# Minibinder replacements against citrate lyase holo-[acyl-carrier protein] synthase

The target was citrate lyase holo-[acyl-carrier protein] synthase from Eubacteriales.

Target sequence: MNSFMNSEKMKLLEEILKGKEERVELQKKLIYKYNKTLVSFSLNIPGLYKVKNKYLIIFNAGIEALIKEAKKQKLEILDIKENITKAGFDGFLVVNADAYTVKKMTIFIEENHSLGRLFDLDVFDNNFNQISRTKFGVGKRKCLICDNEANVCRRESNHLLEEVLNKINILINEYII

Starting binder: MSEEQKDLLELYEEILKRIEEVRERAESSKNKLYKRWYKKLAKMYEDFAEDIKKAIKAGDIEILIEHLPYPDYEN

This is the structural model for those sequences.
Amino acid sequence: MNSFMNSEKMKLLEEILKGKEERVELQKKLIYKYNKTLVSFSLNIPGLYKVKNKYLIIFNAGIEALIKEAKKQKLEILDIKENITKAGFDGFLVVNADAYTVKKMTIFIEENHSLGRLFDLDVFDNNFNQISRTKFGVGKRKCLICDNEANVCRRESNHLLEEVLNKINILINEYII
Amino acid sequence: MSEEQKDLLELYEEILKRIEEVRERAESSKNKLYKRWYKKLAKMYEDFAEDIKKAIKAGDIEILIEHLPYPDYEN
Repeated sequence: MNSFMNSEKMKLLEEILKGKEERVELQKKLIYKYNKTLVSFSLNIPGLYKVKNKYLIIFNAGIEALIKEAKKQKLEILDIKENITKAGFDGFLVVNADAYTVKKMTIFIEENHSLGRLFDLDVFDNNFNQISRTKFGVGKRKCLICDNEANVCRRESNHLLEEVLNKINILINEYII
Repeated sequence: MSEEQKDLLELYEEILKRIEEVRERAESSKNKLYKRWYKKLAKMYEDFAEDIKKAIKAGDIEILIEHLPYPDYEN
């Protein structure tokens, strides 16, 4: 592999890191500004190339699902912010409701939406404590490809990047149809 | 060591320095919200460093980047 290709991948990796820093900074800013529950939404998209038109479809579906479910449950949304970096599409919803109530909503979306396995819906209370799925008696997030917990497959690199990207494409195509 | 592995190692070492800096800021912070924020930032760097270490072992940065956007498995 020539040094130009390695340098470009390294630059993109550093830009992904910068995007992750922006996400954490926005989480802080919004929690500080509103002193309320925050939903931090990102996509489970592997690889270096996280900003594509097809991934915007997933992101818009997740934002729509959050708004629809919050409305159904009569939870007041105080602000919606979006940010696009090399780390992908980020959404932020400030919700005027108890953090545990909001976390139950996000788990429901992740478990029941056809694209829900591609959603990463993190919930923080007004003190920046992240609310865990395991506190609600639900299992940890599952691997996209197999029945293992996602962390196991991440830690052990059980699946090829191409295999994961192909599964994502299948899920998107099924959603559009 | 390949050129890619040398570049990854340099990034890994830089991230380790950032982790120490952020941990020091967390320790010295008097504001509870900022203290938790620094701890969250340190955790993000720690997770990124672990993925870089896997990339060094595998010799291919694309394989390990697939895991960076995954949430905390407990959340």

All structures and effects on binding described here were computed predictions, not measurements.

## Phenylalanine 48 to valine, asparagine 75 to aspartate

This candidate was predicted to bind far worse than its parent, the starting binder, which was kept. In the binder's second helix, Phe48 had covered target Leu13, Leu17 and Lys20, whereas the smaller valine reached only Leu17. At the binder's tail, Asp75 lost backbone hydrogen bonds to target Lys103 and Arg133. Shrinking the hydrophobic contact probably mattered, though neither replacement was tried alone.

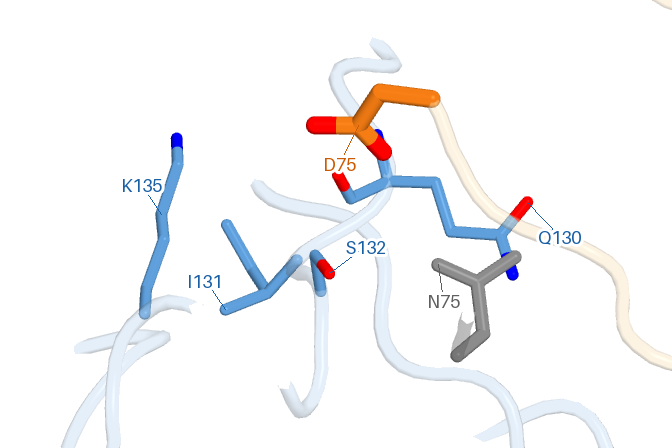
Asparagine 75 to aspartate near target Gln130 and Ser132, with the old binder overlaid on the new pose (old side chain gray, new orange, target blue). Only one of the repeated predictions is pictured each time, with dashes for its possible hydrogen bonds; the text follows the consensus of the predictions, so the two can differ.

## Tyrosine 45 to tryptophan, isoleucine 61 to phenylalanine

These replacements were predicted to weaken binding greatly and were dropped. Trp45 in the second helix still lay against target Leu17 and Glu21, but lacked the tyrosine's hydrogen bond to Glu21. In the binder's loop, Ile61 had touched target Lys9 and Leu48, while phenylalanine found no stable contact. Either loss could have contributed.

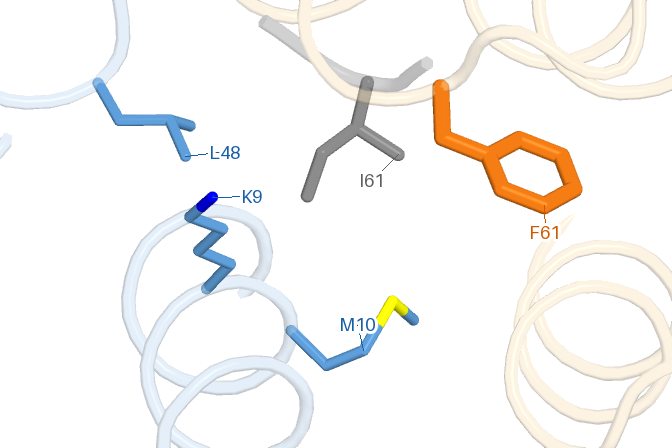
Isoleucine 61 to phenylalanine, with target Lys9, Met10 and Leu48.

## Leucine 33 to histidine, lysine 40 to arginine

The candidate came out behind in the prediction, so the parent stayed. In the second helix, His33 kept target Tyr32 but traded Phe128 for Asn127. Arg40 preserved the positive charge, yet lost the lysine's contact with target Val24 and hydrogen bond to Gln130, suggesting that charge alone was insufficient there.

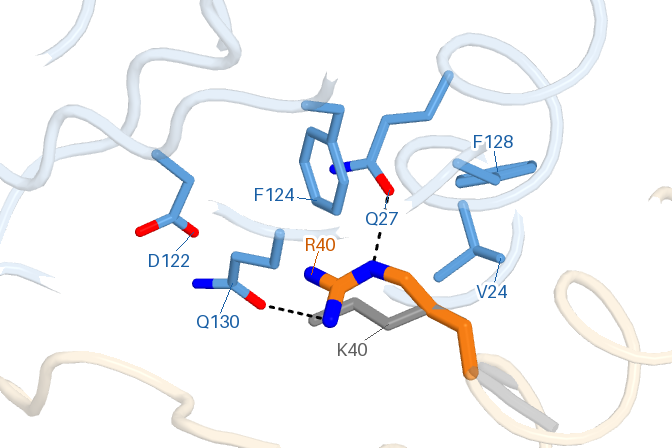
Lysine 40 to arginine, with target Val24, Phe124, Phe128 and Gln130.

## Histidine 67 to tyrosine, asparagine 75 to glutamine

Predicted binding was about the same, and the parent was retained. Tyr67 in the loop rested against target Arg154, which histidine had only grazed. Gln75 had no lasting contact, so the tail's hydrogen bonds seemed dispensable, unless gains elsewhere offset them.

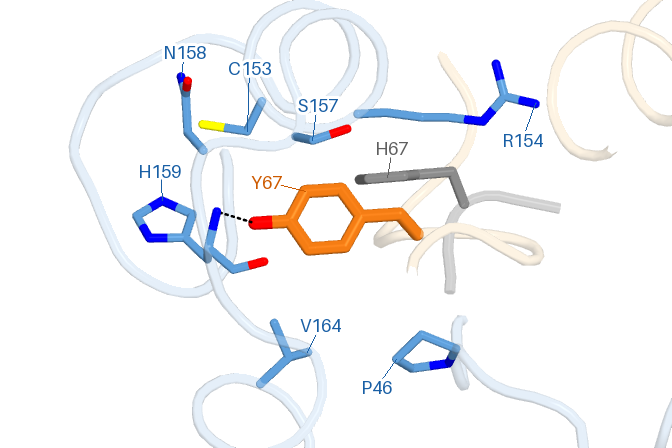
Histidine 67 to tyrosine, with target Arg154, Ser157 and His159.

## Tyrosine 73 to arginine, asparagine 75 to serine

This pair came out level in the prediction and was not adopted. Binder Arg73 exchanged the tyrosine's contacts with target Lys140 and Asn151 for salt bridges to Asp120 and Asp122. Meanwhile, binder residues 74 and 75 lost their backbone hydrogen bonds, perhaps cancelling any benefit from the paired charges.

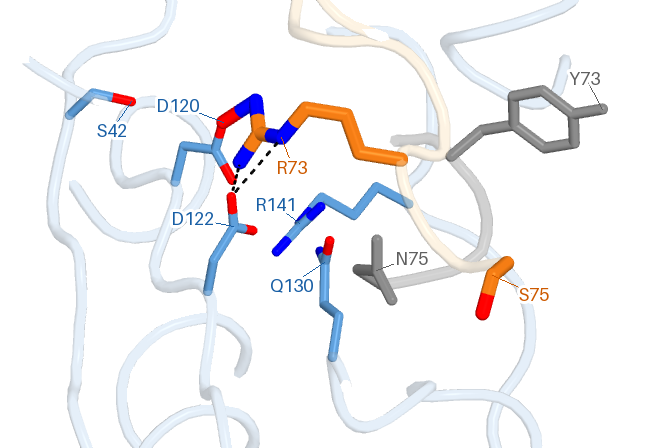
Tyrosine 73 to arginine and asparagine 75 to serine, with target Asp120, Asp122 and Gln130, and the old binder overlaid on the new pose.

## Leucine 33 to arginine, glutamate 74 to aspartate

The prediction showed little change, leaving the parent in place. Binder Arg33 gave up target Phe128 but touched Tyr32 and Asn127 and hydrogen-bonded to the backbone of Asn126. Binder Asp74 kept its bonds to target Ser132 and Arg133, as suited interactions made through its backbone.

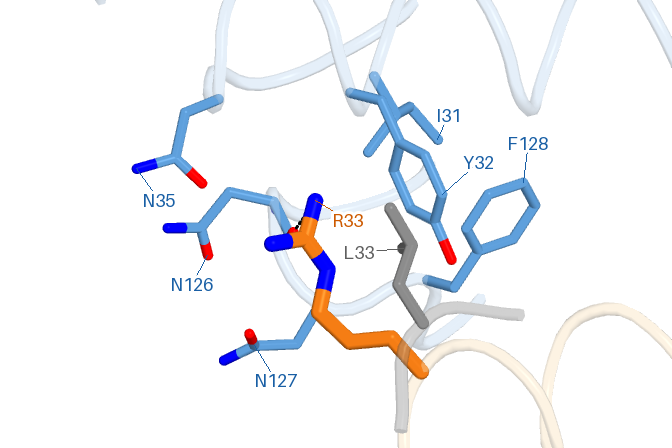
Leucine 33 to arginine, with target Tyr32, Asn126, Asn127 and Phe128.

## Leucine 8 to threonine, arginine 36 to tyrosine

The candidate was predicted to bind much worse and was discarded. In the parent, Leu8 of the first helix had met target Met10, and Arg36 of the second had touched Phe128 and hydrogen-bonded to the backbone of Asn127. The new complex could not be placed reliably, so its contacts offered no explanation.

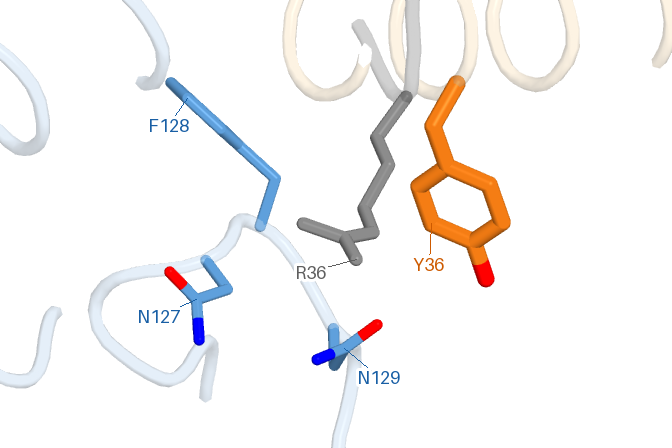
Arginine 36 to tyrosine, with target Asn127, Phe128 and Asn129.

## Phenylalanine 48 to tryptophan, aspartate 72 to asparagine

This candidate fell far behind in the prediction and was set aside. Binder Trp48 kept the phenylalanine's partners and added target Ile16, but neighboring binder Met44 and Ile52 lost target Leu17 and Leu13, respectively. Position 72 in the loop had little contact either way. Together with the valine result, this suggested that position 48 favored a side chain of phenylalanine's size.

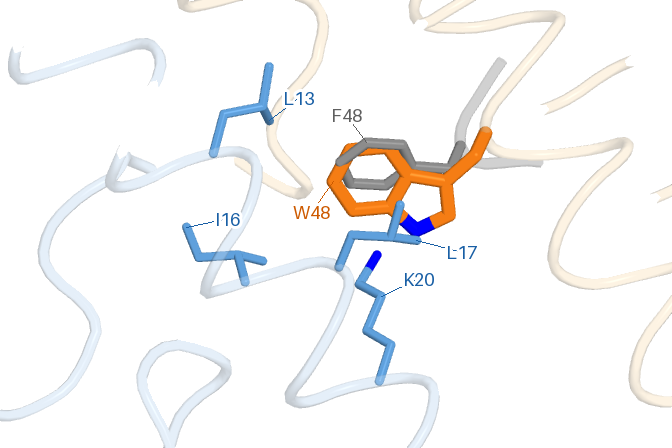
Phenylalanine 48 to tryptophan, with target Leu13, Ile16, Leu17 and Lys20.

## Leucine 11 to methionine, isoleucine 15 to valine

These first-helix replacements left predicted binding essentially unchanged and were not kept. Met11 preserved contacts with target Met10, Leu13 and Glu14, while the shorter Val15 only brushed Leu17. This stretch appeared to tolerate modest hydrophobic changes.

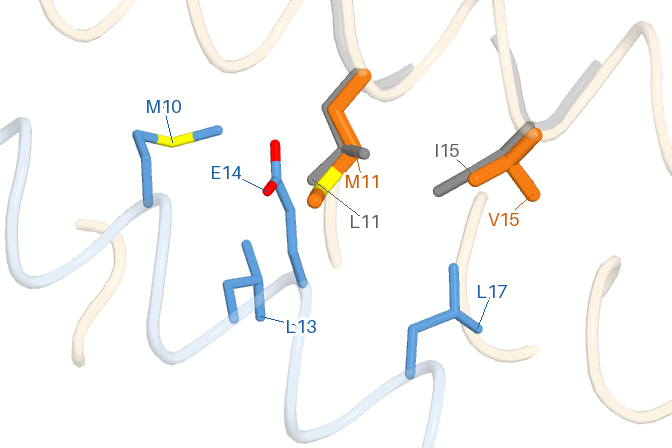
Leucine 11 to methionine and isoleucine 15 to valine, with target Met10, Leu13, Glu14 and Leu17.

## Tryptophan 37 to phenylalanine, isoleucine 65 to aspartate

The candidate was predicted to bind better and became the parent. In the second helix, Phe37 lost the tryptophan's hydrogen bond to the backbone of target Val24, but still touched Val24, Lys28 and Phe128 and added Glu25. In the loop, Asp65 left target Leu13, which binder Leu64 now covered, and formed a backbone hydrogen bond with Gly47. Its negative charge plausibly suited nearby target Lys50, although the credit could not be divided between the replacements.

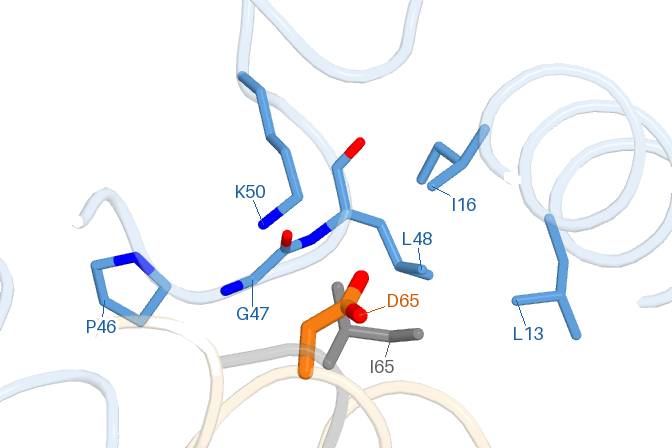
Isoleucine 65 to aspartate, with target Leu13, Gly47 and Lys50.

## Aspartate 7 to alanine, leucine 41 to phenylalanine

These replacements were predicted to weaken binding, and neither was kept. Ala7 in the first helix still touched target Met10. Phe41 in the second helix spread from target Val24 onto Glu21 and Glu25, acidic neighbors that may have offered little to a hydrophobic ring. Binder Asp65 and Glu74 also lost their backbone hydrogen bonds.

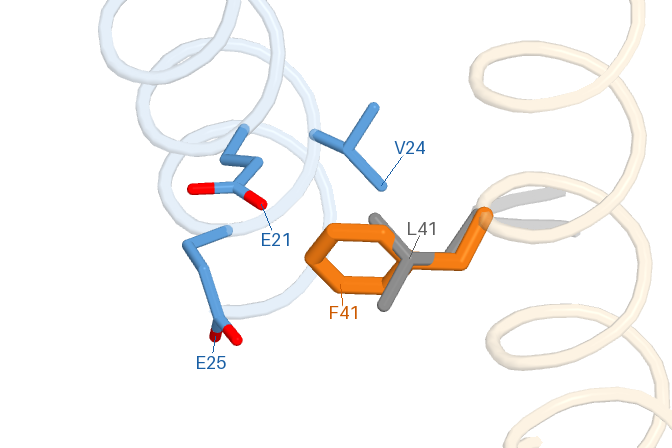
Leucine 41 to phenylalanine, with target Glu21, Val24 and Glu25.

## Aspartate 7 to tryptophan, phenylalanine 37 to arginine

= = = =

• INSTRUCTIONS TO FOLLOW
Working from the line with "## Leucine 11" to the last line of the material above, repeat each line exactly and leave out the pictures.

• REPLY TO THE TASK
## Leucine 11 to methionine, isoleucine 15 to valine

These first-helix replacements left predicted binding essentially unchanged and were not kept. Met11 preserved contacts with target Met10, Leu13 and Glu14, while the shorter Val15 only brushed Leu17. This stretch appeared to tolerate modest hydrophobic changes.

Leucine 11 to methionine and isoleucine 15 to valine, with target Met10, Leu13, Glu14 and Leu17.

## Tryptophan 37 to phenylalanine, isoleucine 65 to aspartate

The candidate was predicted to bind better and became the parent. In the second helix, Phe37 lost the tryptophan's hydrogen bond to the backbone of target Val24, but still touched Val24, Lys28 and Phe128 and added Glu25. In the loop, Asp65 left target Leu13, which binder Leu64 now covered, and formed a backbone hydrogen bond with Gly47. Its negative charge plausibly suited nearby target Lys50, although the credit could not be divided between the replacements.

Isoleucine 65 to aspartate, with target Leu13, Gly47 and Lys50.

## Aspartate 7 to alanine, leucine 41 to phenylalanine

These replacements were predicted to weaken binding, and neither was kept. Ala7 in the first helix still touched target Met10. Phe41 in the second helix spread from target Val24 onto Glu21 and Glu25, acidic neighbors that may have offered little to a hydrophobic ring. Binder Asp65 and Glu74 also lost their backbone hydrogen bonds.

Leucine 41 to phenylalanine, with target Glu21, Val24 and Glu25.

## Aspartate 7 to tryptophan, phenylalanine 37 to arginine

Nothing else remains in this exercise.